China blames media for food row
Minister says exaggerated foreign reports fuelling fears over food safety.
“One company’s problem doesn’t make it a country’s problem. If some food products are below standard, you can’t say all the country’s food is unsafe,” Li said.
“One company’s problem doesn’t make it a country’s problem”
Li Changjiang, General Administration of Quality Supervision, Inspection and Quarantine
He said more than 99 per cent of Chinese food exports to the US in the past three years had met quality standards, the same or better than that of US food exports to China.
Earlier this month a Chinese foreign ministry spokesman warned the media against exaggerating food safety problems and stirring consumer panic.
Turning the tables
The General Administration of Quality Supervision, Inspection and Quarantine is China’s quality control watchdog and has some responsibility in overseeing the safety of Chinese products.

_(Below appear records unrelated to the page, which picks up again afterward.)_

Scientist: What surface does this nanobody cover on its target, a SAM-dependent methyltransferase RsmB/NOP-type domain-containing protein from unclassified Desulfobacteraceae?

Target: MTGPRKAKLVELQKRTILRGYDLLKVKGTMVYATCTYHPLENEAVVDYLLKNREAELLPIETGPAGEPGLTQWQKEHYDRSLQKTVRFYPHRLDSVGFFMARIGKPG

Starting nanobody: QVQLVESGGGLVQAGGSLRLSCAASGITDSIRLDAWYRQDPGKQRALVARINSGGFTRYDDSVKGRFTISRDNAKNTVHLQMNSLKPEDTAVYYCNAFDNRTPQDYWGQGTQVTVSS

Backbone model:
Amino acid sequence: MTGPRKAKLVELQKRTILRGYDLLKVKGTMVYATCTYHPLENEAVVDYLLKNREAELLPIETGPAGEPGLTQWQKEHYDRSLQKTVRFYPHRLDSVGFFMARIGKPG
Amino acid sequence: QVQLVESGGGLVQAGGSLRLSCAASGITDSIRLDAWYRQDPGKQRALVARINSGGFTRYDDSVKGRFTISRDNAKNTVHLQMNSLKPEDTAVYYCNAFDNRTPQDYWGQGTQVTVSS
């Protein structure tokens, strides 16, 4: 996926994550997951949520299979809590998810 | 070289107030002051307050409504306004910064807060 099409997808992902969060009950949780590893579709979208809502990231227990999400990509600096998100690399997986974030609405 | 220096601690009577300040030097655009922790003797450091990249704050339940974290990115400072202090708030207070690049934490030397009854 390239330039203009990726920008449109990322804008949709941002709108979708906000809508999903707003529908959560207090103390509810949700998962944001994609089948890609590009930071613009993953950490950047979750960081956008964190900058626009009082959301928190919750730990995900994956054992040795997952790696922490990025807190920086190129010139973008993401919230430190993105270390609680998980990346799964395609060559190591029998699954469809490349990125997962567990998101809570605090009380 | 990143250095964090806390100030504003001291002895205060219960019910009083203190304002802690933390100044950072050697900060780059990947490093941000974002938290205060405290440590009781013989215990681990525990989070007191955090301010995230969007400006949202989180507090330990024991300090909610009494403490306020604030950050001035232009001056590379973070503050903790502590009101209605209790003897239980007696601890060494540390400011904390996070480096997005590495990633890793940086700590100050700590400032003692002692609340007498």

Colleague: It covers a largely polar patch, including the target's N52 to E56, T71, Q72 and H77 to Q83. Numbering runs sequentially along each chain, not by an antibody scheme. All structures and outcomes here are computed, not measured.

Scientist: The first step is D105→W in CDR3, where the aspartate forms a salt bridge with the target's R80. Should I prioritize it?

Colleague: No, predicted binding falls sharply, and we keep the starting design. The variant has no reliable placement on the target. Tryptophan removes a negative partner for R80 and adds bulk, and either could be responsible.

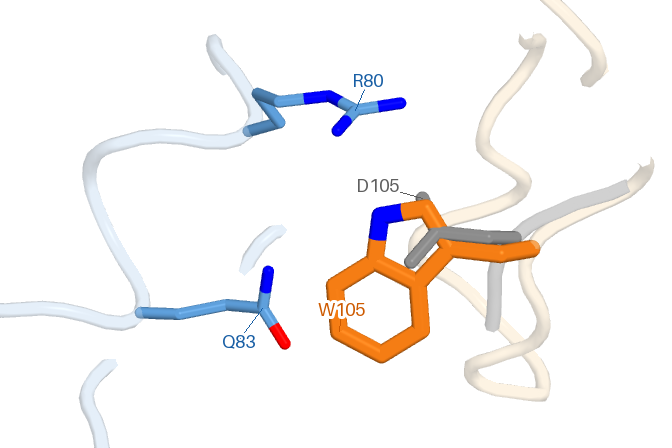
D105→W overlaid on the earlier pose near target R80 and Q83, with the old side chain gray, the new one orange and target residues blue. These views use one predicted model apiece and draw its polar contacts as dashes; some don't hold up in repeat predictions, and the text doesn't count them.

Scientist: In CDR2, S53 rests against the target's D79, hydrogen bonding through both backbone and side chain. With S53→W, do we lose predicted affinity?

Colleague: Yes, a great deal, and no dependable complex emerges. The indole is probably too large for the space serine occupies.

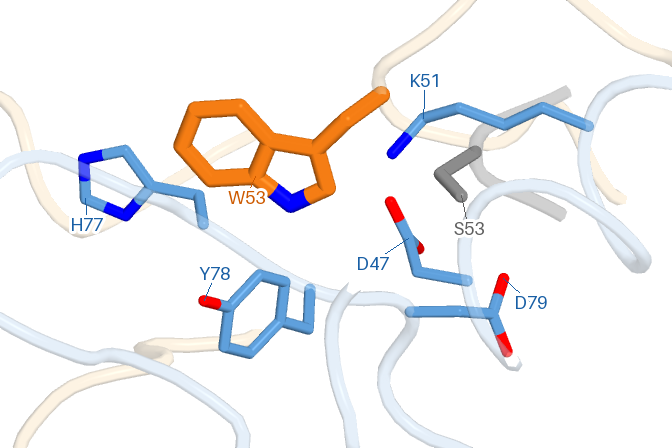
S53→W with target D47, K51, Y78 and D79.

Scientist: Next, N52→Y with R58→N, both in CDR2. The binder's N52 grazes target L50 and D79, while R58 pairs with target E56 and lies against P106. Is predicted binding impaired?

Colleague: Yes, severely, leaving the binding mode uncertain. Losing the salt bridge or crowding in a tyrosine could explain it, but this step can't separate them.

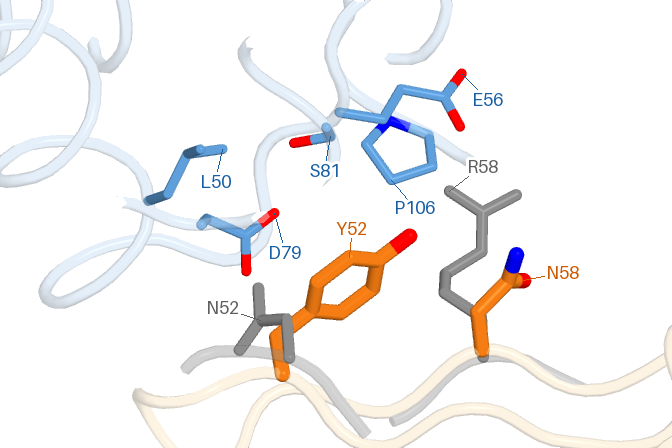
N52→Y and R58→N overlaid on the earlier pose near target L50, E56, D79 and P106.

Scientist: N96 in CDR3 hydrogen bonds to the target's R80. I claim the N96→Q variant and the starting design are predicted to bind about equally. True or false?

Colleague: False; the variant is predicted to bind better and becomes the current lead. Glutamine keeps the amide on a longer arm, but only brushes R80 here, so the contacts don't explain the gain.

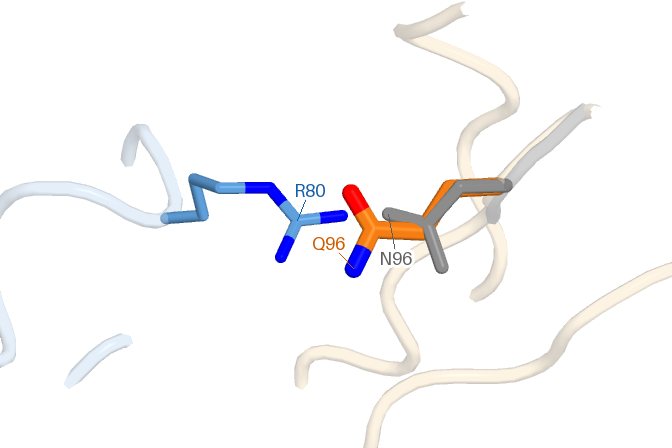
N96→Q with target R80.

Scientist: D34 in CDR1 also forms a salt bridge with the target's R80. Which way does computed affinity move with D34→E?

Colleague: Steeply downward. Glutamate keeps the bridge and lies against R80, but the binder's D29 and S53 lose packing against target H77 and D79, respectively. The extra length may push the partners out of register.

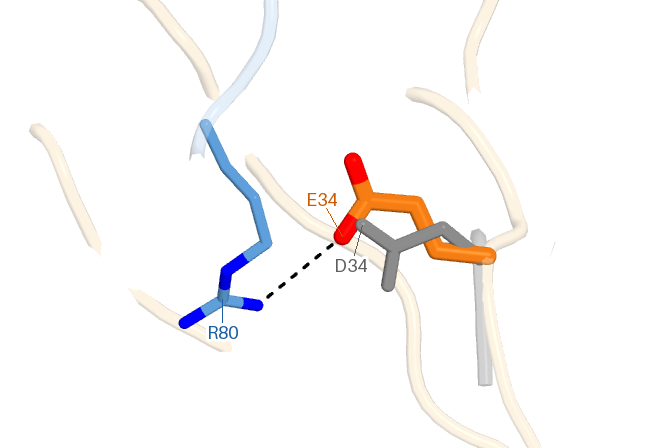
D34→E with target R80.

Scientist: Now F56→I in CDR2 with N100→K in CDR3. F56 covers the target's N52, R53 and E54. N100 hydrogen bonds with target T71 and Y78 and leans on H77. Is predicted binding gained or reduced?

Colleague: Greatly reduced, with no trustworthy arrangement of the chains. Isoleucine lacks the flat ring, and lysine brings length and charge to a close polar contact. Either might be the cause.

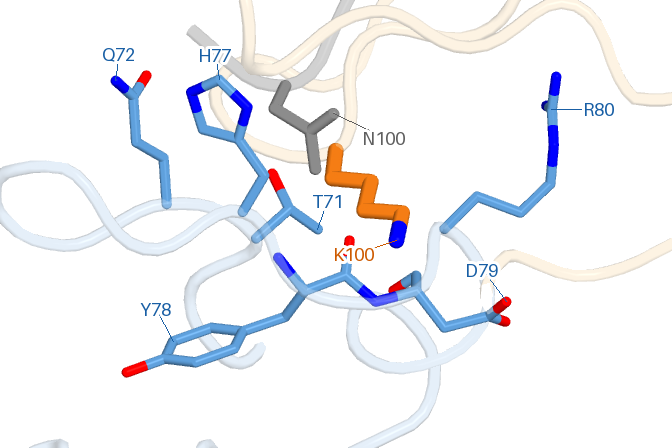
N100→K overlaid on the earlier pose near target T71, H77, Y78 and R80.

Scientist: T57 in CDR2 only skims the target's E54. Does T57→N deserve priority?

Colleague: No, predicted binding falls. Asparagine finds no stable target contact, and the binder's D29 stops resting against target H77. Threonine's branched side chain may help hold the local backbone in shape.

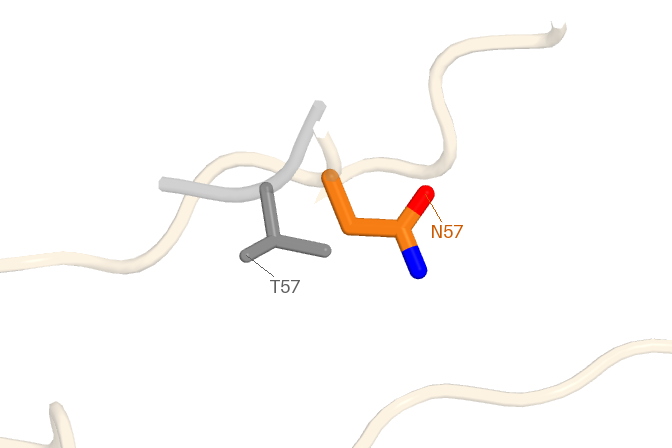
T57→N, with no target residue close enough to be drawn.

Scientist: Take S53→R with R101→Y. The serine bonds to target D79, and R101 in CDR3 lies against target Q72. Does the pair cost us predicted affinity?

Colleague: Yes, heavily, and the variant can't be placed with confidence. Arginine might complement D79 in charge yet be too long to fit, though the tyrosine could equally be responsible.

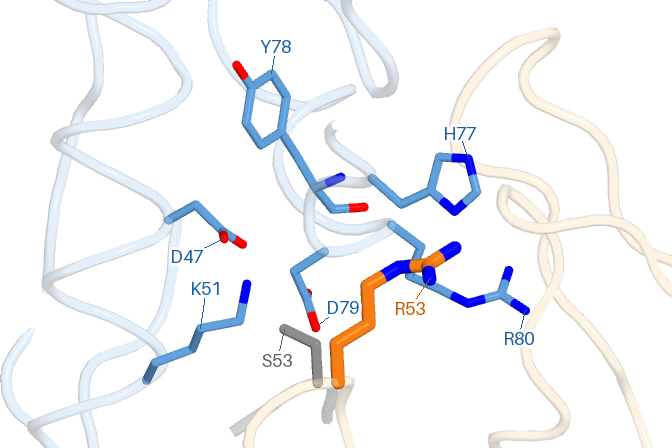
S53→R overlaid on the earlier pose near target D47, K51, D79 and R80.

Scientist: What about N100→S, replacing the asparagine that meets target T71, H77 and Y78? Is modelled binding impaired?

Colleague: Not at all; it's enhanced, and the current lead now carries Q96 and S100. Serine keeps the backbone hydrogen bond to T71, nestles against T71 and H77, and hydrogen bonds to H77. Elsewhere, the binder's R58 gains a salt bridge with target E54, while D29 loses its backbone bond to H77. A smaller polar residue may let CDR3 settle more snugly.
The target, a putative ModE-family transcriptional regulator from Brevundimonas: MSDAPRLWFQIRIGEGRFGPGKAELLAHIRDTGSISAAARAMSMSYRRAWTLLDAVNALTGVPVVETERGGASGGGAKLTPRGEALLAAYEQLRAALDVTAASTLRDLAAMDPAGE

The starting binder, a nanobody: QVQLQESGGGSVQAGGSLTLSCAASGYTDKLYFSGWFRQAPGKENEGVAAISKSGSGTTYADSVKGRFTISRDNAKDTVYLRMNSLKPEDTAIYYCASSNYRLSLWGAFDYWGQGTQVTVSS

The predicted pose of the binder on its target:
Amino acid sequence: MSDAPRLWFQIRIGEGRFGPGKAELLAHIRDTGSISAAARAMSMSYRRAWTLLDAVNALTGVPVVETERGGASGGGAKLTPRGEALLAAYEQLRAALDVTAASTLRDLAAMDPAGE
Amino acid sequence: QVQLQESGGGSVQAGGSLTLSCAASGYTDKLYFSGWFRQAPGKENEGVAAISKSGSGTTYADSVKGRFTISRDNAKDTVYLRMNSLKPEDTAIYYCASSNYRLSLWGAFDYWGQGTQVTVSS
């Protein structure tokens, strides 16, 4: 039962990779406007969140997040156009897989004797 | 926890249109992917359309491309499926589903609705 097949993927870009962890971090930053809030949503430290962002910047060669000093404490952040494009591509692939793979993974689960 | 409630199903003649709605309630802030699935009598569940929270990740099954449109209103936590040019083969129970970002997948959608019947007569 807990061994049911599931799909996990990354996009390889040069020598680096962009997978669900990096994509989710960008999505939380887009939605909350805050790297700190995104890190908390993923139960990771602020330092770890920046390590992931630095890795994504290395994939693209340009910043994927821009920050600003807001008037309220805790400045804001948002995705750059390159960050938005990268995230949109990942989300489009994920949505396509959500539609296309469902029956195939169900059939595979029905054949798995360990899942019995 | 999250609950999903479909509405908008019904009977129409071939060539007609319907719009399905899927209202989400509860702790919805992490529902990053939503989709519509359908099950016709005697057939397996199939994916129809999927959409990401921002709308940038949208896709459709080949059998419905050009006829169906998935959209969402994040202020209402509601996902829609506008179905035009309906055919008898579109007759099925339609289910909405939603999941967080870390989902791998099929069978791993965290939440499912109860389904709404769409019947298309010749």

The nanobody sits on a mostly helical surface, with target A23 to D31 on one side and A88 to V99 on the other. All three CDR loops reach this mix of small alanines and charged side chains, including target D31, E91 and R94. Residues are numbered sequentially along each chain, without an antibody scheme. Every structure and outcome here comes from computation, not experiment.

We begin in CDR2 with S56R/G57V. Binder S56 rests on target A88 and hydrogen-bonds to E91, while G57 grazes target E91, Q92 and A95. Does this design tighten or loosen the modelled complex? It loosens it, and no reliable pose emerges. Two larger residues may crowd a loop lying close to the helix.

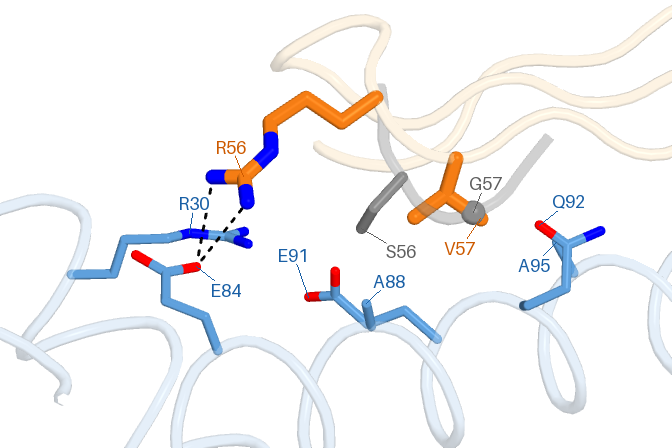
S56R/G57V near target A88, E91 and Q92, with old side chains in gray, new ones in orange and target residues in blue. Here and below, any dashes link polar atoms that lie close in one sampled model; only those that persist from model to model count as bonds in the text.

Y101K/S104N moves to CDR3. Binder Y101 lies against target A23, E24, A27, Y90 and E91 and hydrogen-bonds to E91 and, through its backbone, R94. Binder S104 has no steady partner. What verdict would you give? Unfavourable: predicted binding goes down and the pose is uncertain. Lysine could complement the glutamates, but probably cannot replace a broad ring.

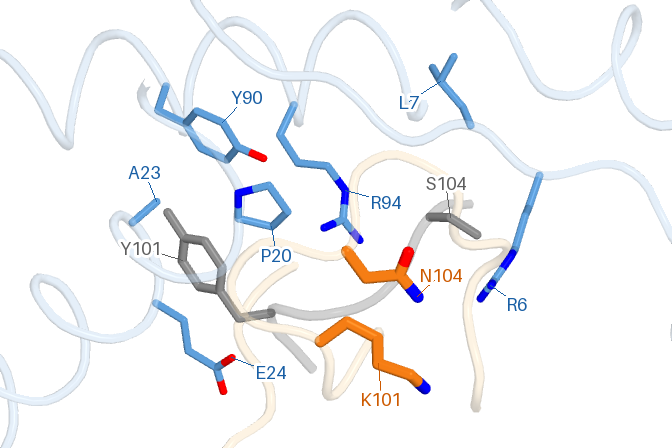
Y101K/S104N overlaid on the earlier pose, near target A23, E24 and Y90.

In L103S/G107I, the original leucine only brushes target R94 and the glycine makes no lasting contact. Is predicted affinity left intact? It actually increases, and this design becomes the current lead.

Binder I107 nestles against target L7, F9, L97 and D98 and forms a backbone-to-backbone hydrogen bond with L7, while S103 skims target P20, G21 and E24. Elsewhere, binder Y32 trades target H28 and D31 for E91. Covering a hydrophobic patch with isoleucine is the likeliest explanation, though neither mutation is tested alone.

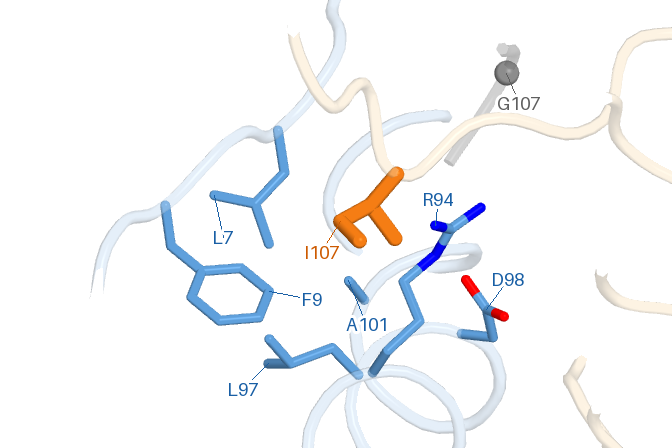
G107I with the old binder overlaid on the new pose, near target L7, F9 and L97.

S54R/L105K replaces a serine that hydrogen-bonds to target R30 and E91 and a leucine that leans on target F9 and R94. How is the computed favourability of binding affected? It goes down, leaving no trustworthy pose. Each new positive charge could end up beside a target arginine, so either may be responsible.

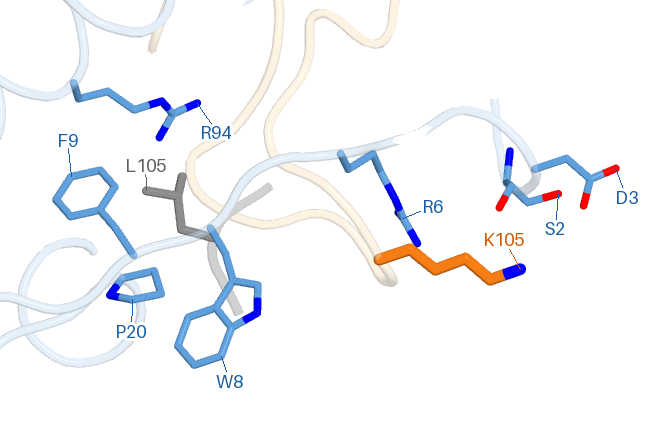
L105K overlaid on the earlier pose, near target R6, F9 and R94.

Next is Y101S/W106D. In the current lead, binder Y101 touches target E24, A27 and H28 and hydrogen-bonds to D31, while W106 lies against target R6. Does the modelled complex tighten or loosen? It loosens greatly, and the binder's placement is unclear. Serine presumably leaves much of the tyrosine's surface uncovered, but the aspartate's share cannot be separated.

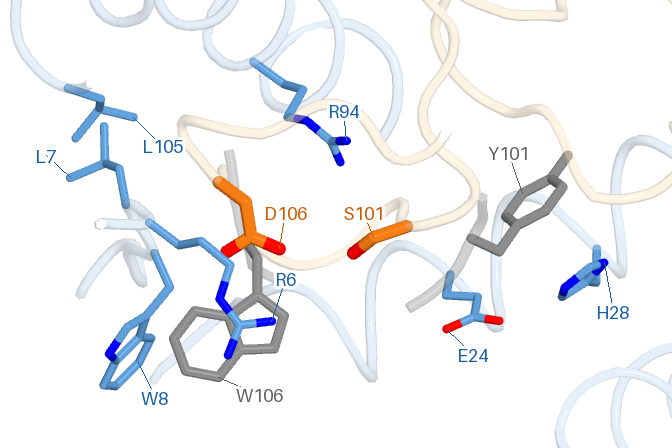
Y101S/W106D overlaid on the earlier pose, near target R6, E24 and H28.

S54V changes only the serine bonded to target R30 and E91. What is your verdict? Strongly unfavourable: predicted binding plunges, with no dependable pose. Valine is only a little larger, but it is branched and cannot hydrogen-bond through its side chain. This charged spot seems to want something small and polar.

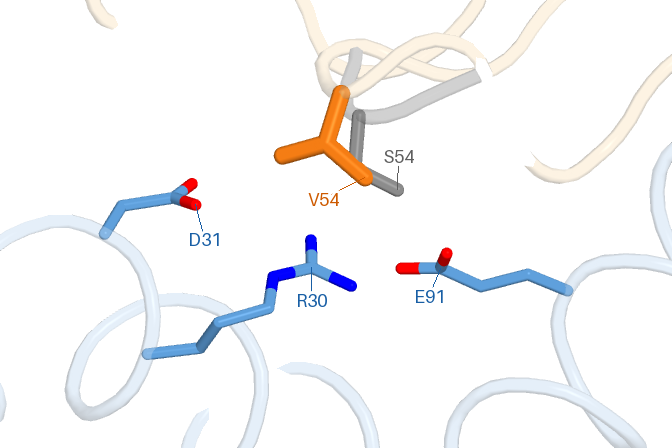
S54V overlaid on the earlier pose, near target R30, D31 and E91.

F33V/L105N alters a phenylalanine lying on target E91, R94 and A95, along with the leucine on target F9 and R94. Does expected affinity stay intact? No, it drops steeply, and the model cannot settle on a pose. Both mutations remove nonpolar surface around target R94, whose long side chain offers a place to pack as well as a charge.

On Friday, it posted a list on its website detailing imported American meat that is said had contaminants, including salmonella, banned feed additives and veterinary drugs.
The agency’s list included frozen poultry from Arkansas-based Tyson Foods Inc, the world’s largest meat processor, which it said was contaminated with salmonella.
The move was the latest in a series of announcements in recent weeks that has seen China rejecting imports of US-made orange pulp, dried apricots, raisins and health supplements.
The announcements appear to be in response to US and other countries cracking down on Chinese products since the US Food and Drug Administration found in April that North American dogs and cats had been poisoned by tainted Chinese pet food ingredients.
Since then, a growing number of Chinese products have been found to contain potentially toxic chemicals and other adulterants, prompting major importers such as the US, Japan, and the European Union to push Beijing to improve inspections.